- [What is required]
The string "Amino" appears in some lines of the data. Report how many, with no other words.
-*-
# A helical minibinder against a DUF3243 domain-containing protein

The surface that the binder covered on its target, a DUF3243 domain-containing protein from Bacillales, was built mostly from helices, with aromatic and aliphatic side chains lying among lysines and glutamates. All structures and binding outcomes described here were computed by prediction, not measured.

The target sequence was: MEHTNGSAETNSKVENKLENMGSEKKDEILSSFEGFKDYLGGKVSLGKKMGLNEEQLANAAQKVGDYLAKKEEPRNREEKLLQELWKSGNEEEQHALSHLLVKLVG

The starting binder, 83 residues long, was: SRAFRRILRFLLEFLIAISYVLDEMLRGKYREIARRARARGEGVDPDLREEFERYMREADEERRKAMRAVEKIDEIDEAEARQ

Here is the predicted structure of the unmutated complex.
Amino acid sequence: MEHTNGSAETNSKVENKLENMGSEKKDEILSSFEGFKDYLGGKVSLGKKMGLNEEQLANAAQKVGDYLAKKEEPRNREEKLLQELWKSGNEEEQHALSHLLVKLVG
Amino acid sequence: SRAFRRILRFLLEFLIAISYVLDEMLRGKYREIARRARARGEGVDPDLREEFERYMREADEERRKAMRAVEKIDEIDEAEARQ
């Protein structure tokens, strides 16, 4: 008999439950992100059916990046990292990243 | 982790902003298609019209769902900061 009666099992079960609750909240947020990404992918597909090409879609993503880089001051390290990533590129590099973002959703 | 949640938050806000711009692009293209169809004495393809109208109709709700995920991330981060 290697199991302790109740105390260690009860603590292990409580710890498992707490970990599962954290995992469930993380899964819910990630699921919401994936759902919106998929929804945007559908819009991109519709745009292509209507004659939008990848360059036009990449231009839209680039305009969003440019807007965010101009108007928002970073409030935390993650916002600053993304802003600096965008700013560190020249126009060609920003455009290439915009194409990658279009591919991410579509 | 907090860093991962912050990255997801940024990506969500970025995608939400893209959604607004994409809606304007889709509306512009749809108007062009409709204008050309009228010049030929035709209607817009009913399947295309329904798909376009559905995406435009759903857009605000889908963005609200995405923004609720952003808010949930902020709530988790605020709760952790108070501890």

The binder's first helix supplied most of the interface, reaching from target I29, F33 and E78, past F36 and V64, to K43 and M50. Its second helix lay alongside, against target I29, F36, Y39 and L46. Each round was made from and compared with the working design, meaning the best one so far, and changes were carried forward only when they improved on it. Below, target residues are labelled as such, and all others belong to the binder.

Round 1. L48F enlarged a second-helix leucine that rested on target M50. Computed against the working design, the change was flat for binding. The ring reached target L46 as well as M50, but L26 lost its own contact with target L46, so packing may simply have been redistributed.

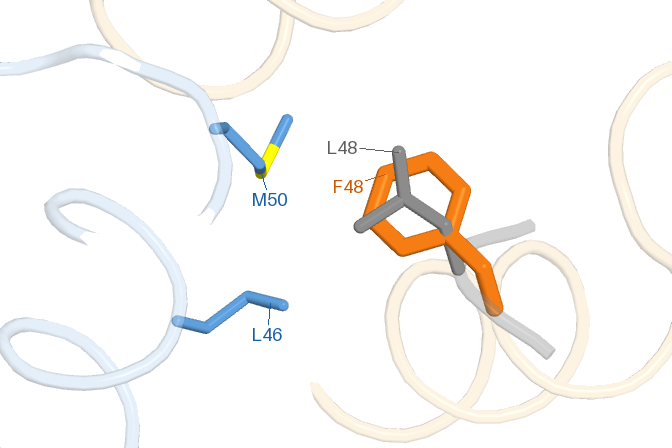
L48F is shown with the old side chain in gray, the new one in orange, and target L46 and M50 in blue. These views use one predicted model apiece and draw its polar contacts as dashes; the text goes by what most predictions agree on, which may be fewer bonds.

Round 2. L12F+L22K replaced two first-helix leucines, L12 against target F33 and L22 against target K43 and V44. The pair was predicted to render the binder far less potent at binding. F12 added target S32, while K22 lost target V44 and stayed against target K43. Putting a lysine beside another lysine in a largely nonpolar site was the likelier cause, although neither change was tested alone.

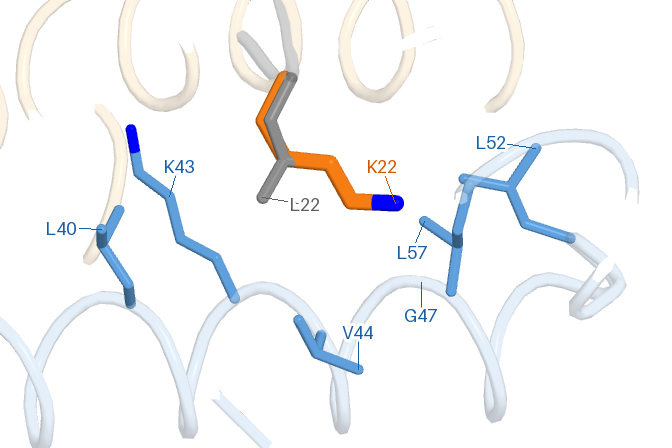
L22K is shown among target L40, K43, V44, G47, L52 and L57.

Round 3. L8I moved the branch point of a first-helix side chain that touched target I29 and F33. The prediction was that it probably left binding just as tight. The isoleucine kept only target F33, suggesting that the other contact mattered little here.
-*-
- [Output]
2